En el caso de las frutas y verduras, reducir la velocidad de producción en los campos y las fábricas a un ritmo humano y ecológicamente sostenible que pueda cumplir con los más altos estándares en cuanto a los derechos de los trabajadores, la protección y la estabilidad económica. Cultivar esos cultivos cerca de las poblaciones que los consumirán, en la medida de lo posible en huertos e invernaderos domésticos o comunitarios.

Si se hace bien, la localización de la producción de hortalizas no reduciría la producción total. Las hortalizas ocupan actualmente sólo el tres por ciento de las tierras de cultivo nacionales, por lo que podrían dispersarse fácilmente entre una miríada de pequeñas parcelas de tierra en todos los estados, en todas las comunidades.

Sin embargo, lo que ya no tendremos es acceso a todo tipo de vegetales y frutas frescas cualquier día del año. Comer lo que es de temporada se volverá a hacer.

Será necesaria la adaptación. En las regiones septentrionales, las hortalizas pueden cultivarse en invernaderos sencillos, baratos y sin calefacción durante casi todo el año (una alternativa práctica a la idea fantasiosa de la «agricultura vertical» urbana, que prevé la cría de plantas de cultivo en interiores sin tierra, bajo luz artificial, es decir, en unidades de cuidados intensivos botánicos).

En verano y otoño, las tareas de conservas en el hogar y en la comunidad podrían hacer que los productos cultivados localmente estuvieran disponibles todo el año, como se hizo en los años de guerra del decenio de 1940. Eso diversificaría la dieta vegetal del norte en invierno y primavera.

Los suministros de granos básicos y cultivos de judías, en contraste, nos llegan desde cientos de millones de acres a través de vastas franjas de los Estados Unidos rural. Sólo una pequeña fracción de esa producción podría ser localizada, pero eso no es un problema. Esos cultivos (y productos como la harina que se hace de ellos) son secos, tienen una larga vida útil y pueden ser enviados eficientemente a todas las partes del país por ferrocarril.

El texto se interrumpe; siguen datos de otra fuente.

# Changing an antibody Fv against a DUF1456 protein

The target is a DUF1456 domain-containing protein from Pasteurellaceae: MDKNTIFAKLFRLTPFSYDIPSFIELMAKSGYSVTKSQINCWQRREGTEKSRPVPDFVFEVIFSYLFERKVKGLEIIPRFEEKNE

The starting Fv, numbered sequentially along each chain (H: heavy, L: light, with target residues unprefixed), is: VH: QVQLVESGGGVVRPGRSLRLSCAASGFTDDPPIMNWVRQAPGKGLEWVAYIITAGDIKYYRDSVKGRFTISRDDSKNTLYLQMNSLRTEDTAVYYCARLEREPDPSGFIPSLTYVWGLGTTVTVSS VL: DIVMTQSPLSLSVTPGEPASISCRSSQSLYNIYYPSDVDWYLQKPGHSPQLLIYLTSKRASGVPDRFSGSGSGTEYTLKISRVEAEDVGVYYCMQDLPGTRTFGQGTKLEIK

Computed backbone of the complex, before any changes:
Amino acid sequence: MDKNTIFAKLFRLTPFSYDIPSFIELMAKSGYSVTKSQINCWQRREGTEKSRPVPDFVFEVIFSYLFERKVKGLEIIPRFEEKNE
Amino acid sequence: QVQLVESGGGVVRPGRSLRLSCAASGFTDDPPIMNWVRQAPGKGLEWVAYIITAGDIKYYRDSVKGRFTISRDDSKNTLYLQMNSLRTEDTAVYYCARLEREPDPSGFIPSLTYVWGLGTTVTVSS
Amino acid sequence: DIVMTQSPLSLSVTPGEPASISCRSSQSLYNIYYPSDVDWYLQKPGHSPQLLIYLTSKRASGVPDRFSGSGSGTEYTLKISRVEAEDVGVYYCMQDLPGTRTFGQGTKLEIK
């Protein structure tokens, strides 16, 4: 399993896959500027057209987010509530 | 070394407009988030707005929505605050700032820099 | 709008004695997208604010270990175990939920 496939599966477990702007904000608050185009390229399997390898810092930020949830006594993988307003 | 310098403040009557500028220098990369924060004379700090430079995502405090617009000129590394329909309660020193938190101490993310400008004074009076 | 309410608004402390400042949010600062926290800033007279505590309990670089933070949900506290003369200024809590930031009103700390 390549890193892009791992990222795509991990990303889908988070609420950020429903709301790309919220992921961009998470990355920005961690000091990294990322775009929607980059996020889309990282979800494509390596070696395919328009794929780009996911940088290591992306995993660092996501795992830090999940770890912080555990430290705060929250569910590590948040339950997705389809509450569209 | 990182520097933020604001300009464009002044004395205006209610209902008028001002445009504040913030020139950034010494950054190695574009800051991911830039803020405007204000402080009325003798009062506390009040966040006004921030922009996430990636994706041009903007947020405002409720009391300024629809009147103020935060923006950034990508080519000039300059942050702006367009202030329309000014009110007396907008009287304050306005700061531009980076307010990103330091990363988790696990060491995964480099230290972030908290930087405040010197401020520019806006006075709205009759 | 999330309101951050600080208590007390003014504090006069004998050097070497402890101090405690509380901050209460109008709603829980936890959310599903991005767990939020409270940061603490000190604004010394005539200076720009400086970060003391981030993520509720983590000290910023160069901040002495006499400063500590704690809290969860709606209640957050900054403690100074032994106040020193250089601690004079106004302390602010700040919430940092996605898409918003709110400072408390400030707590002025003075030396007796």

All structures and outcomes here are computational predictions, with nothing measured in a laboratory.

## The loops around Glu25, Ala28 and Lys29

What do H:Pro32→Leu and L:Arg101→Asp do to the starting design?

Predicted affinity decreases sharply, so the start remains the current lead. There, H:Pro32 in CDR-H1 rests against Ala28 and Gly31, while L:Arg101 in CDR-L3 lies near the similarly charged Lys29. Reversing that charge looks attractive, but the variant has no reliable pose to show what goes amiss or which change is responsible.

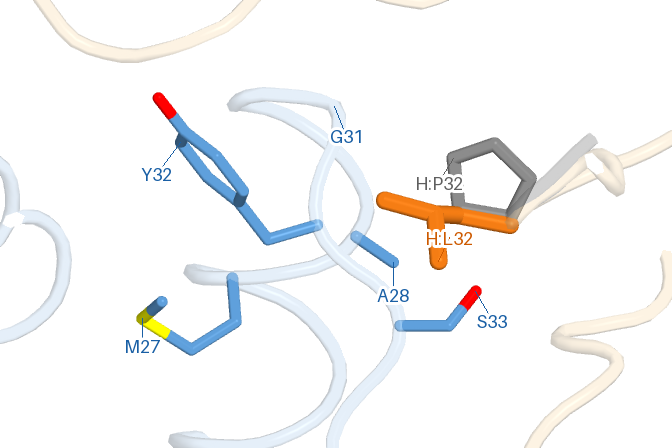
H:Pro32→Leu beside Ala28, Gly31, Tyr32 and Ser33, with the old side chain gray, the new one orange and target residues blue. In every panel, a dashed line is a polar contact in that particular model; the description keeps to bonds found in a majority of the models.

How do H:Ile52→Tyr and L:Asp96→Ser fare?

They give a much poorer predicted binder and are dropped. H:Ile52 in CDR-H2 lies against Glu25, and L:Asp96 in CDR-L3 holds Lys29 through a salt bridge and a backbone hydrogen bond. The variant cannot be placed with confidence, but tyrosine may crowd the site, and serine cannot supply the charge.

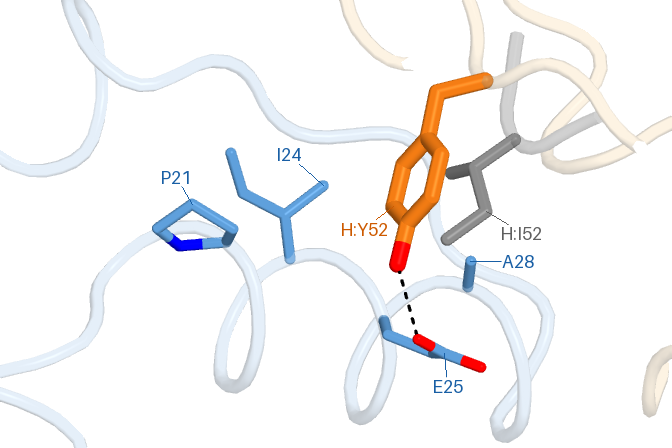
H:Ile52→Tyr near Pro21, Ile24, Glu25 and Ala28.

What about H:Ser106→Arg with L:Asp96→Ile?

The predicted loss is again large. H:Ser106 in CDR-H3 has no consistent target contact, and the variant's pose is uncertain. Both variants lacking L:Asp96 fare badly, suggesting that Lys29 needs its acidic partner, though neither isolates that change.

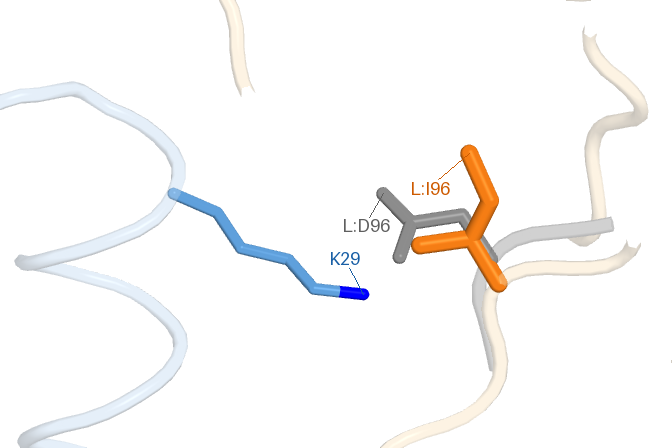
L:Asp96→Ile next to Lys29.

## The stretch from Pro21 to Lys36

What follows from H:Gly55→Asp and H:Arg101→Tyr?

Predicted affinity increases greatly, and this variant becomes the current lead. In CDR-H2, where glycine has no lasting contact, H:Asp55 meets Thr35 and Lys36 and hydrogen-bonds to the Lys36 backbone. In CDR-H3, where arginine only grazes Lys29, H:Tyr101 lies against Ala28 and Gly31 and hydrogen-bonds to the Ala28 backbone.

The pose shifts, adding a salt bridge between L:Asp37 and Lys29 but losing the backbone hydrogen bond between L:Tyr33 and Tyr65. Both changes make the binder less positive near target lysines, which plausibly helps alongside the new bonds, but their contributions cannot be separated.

Podrían establecerse más políticas a corto plazo a través de la legislación federal. Se ha propuesto que se garantice el derecho de los trabajadores agrícolas a organizarse, y que todos los trabajadores esenciales que lo necesiten dispongan de un cauce para obtener la nacionalidad; que haya oportunidades para que los trabajadores agrícolas se conviertan en agricultores independientes; y que se mejoren los sistemas de transporte y comunicaciones rurales.

Ahora es el momento de construir un nuevo sistema alimentario más humano y robusto sobre las ruinas del que nos ha fallado. Esta nación puede tener un amplio y nutritivo suministro de alimentos sin explotar y poner en peligro a las personas que los producen y procesan.

Stan Cox es un investigador del Instituto de la Tierra y el autor de The Green New Deal and Beyond: Ending the Climate Emergency While We Still Can (City Lights, 2020).